Pulp Fiction or Pulpy – From the era where sensationalized, escapist stories with fantastic elements were mass produced on rough, pulpy paper, the term today is used to describe stories where there is a lot of adventure, bigger-than-life-heros, usually exotic settings, and often employing cliche characters. The emphasis of the writing focuses on the action more than elements like character arcs or theme.

Purple or Purple Prose – If something is described as “purple” in the literary world, it means it comes across as overly flowery and showy, as something that is ornate just for the sake of being ornate.

Query – A letter sent to prospective agents or editors telling them about a manuscript in hopes that they will request a sample or full copy of the manuscript and want to represent or publish the author.

Save the Cat = A phrase referring to a heroic or kind action preformed by a character in order to have readers like that character more. The phrase comes from the  book “Save the Cat” by Blake Snyder that authors of all kinds (not just screenwriters) often recommend.

SFF – also seen as SF/F – Abbreviation for the genres of Science Fiction and Fantasy.

Space Opera – A subgenre of Science Fiction, space operas are typically epic adventure stories set in space, usually seen as soft sci-fi (with the “how” of things like hyperspace and “the force” being glossed over) as opposed to hard sci-fi (which focuses on giving scientifically technical explanations of things). Space operas tend to be more melodramatic in nature, often involving space warfare, romance, and themes of good vs. evil.
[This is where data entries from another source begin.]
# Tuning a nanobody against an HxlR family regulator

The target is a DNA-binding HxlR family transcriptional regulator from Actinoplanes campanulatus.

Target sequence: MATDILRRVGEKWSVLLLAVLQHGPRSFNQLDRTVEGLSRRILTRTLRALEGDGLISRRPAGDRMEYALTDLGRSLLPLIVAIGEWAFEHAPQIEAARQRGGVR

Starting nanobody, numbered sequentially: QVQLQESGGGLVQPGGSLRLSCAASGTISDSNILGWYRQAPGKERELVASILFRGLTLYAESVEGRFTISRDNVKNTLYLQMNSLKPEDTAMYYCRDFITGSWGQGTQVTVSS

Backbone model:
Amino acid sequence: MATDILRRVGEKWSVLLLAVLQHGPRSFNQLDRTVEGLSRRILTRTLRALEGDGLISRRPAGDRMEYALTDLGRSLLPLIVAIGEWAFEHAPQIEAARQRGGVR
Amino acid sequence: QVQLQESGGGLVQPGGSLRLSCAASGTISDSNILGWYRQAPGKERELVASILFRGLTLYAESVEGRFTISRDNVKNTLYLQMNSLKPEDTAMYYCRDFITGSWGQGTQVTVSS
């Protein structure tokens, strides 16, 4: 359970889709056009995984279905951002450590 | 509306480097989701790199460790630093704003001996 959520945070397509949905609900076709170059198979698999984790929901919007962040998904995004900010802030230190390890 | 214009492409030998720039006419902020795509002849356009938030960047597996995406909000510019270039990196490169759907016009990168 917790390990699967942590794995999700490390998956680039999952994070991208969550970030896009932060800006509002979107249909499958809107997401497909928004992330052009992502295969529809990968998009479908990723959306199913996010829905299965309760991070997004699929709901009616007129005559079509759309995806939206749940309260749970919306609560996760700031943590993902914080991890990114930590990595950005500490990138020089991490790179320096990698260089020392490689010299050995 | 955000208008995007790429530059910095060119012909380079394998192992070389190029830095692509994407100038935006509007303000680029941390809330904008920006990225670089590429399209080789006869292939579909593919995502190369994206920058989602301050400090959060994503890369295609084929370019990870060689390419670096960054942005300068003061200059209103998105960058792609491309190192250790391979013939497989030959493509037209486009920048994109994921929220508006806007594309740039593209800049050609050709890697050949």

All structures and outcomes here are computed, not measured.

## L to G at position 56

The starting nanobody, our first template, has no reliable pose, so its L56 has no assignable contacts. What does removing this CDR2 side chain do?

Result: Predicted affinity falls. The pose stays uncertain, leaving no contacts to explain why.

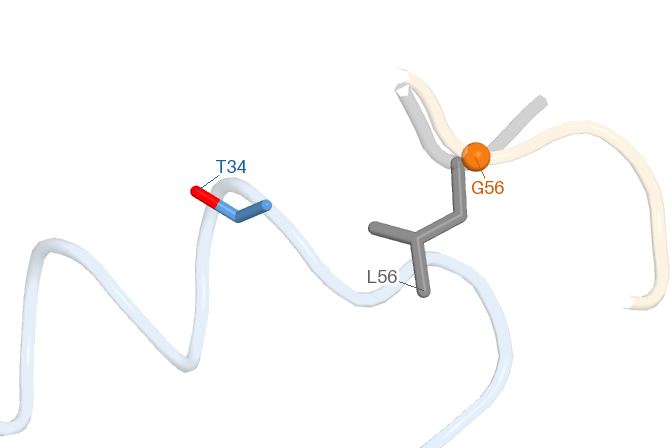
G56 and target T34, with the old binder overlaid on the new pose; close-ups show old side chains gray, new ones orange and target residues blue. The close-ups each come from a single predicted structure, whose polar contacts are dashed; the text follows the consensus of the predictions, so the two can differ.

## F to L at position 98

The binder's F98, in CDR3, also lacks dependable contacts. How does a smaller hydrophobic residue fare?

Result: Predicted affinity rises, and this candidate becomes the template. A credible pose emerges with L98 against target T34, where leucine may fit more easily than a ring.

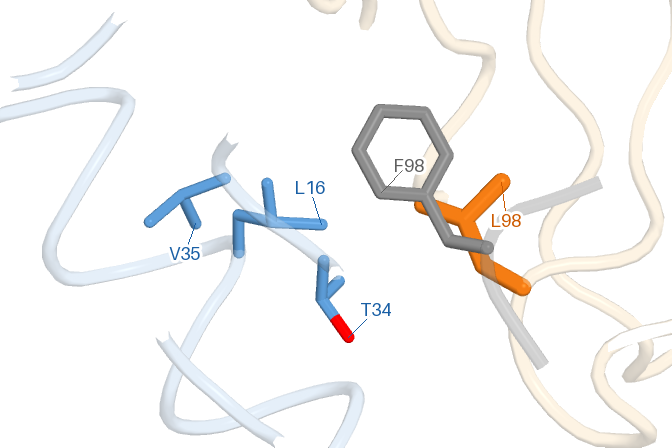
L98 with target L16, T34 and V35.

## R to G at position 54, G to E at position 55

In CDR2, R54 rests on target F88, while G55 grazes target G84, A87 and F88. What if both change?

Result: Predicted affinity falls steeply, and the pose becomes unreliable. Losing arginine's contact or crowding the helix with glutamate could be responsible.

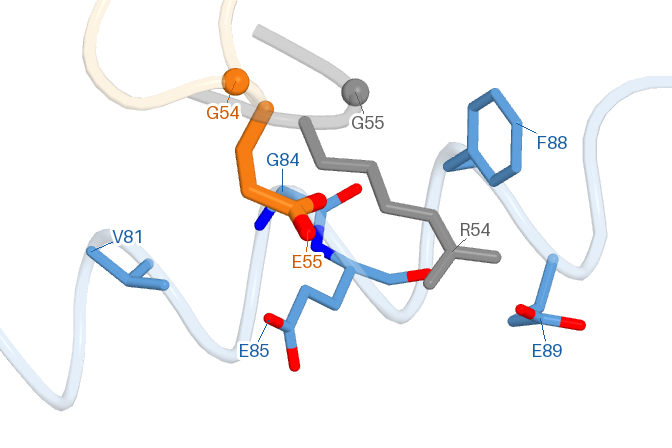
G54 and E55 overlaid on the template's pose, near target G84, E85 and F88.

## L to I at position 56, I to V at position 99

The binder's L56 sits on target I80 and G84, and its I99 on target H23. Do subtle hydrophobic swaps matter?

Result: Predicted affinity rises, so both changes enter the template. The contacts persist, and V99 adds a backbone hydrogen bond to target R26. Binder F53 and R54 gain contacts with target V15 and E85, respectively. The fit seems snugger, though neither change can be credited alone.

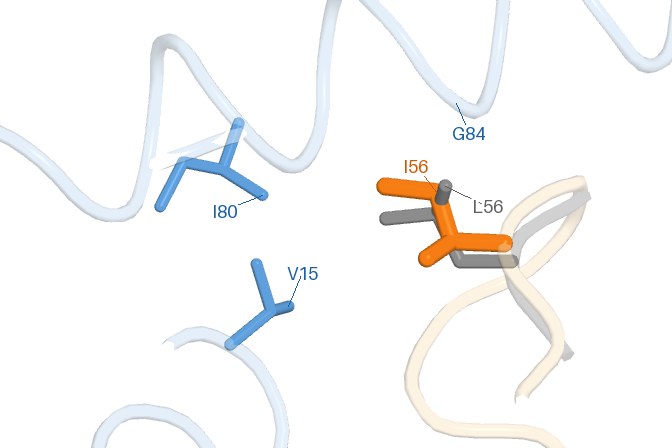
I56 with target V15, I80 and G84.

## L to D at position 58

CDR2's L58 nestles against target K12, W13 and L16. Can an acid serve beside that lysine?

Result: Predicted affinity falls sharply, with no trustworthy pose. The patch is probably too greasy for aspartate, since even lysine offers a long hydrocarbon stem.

Speculative Fiction – Fiction stories that are set in something other than the real world, containing any kind of supernatural, futuristic, or fantastical elements. The term is a broad umbrella, encompassing within it genres such as science fiction, fantasy, dystopian, superheros, mythology, and some horror.

Story Bible – A collection of outlines, setting descriptions, character profiles, research, background information, and any other pre-writing documents used to plan your story.

WC = Sometimes use to abbreviate word count

WIP = Work in Progress. Whether you are brainstorming additional plot points, outlining it, writing your first draft, or editing, if you have an idea for a story you are working on at all, you can call it your WIP.

YA = Young adult (this is not a genre like mystery or romance, but rather a sub group within a genre where the stories are usually written for readers ages 13-18, feature main characters in that same approximate age range, and deal with themes appropriate for that age group.)